4- It hurts the most coming from the person you love:

Saying hurtful things to your significant other can easily feel like a total betrayal. It can be so shocking coming from the person you thought had your back no matter what. But it happens, and it’s important to try to understand why it happened.

Oftentimes, people say hurtful things in the heat of the moment without really meaning them. They’re just trying to hurt you as much as you’ve hurt them. And that doesn’t make it okay, but it does help to explain it.

So if your partner ever says something hurtful to you, try to remember that it’s probably not actually how they feel. And if they do actually mean it, then maybe it’s time to reconsider the relationship. But above all try not to be extremely shocked and devastated if your partner hurt you or did something bad to you that you didn’t see coming.

5- It’s not worth it in the end:

No one is perfect, and it’s normal to fight with your partner from time to time. However, in the end, it’s important to watch what you say during an argument, as hurtful words can do lasting damage to your relationship. It’s easy to say something in the heat of the moment that you later regret, but once the words are out there, you can literally never take them back.

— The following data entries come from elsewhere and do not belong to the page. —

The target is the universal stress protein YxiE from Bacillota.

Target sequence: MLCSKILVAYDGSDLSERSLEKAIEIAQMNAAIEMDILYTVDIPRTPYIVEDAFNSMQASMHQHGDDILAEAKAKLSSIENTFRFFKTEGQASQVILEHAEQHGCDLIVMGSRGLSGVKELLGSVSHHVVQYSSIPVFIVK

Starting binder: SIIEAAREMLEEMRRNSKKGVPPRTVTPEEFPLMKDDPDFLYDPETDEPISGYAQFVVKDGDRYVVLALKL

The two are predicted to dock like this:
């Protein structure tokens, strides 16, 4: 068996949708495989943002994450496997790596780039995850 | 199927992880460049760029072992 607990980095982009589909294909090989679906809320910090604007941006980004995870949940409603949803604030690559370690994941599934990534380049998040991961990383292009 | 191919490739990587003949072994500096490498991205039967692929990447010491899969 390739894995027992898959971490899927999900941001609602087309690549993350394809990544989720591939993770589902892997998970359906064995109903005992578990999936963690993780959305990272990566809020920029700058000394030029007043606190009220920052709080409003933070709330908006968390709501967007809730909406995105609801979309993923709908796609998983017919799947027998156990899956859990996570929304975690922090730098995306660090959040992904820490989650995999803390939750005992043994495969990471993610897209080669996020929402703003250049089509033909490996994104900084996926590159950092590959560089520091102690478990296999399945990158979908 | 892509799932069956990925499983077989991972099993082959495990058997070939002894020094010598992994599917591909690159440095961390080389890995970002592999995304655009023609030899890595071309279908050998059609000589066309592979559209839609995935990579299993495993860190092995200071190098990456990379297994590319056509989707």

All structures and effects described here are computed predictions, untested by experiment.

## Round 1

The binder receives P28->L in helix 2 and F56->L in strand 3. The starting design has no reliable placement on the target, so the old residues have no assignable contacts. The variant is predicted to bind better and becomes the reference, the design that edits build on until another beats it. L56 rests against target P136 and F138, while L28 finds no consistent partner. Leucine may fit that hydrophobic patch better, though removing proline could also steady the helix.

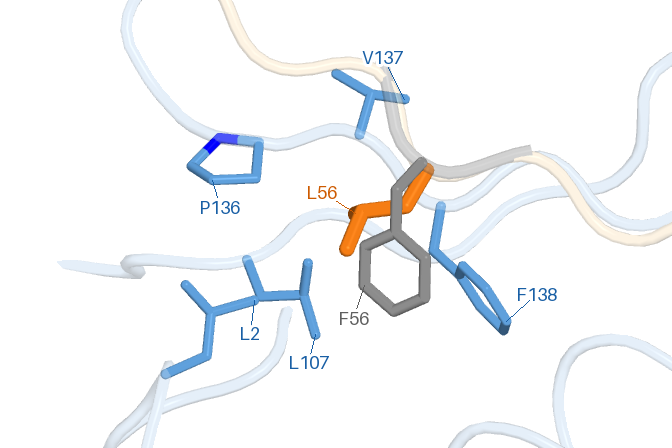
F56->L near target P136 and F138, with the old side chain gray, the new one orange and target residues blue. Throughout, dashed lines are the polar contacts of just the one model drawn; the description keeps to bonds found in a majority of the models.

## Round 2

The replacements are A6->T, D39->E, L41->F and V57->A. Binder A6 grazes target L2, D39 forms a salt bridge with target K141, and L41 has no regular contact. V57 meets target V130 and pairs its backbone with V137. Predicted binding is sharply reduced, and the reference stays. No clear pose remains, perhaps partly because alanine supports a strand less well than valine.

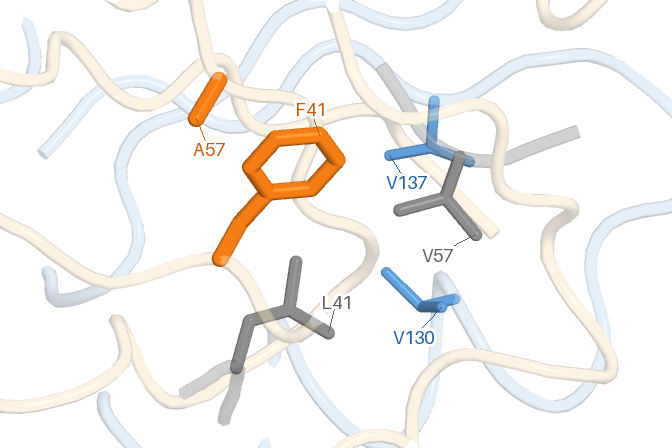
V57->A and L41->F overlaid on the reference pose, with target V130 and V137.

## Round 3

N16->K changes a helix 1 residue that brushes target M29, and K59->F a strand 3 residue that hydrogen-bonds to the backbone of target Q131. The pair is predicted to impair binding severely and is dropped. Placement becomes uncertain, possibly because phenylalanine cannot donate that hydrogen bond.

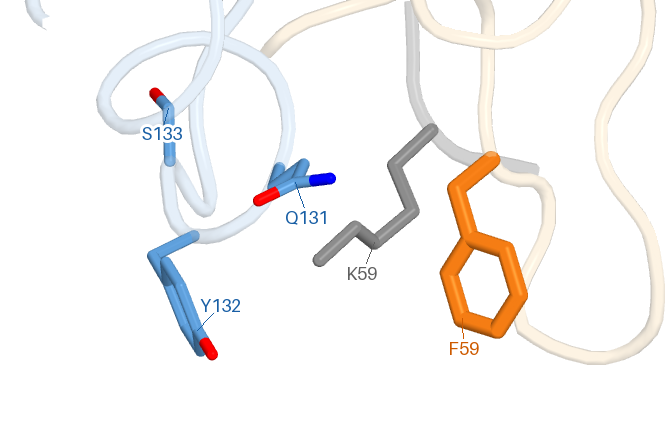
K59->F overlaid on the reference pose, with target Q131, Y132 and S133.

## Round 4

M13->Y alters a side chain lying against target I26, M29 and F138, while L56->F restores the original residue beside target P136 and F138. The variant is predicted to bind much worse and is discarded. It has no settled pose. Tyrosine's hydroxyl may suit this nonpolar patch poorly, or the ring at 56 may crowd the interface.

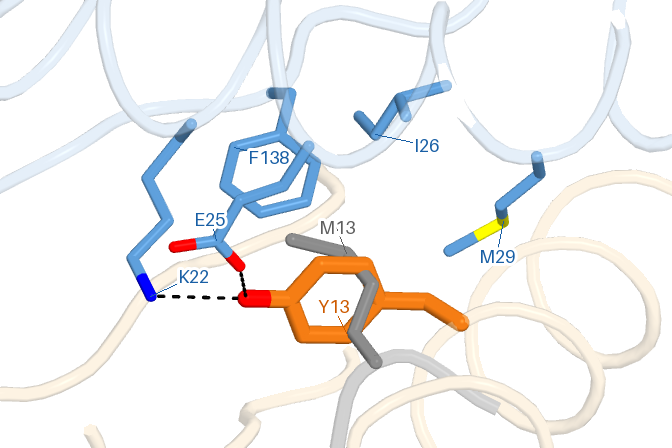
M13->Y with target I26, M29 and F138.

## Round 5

And even if you apologize or make it up to them, your partner may not be able to forget what you said. So it’s best to avoid saying anything that could be construed as an attack on your partner’s character or intelligence.

At the end of the day, it’s not worth damaging your relationship over a petty argument. And keep in mind, sometimes a bad argument where many hurtful things were said can be the beginning of the end of the relationship.

This means even though that argument will not seem to be the direct or real reason for a break-up, the harm it will cause can last and be hard to overcome. It can even result in secret resentment and a toxic environment that will instead lead to a real break-up.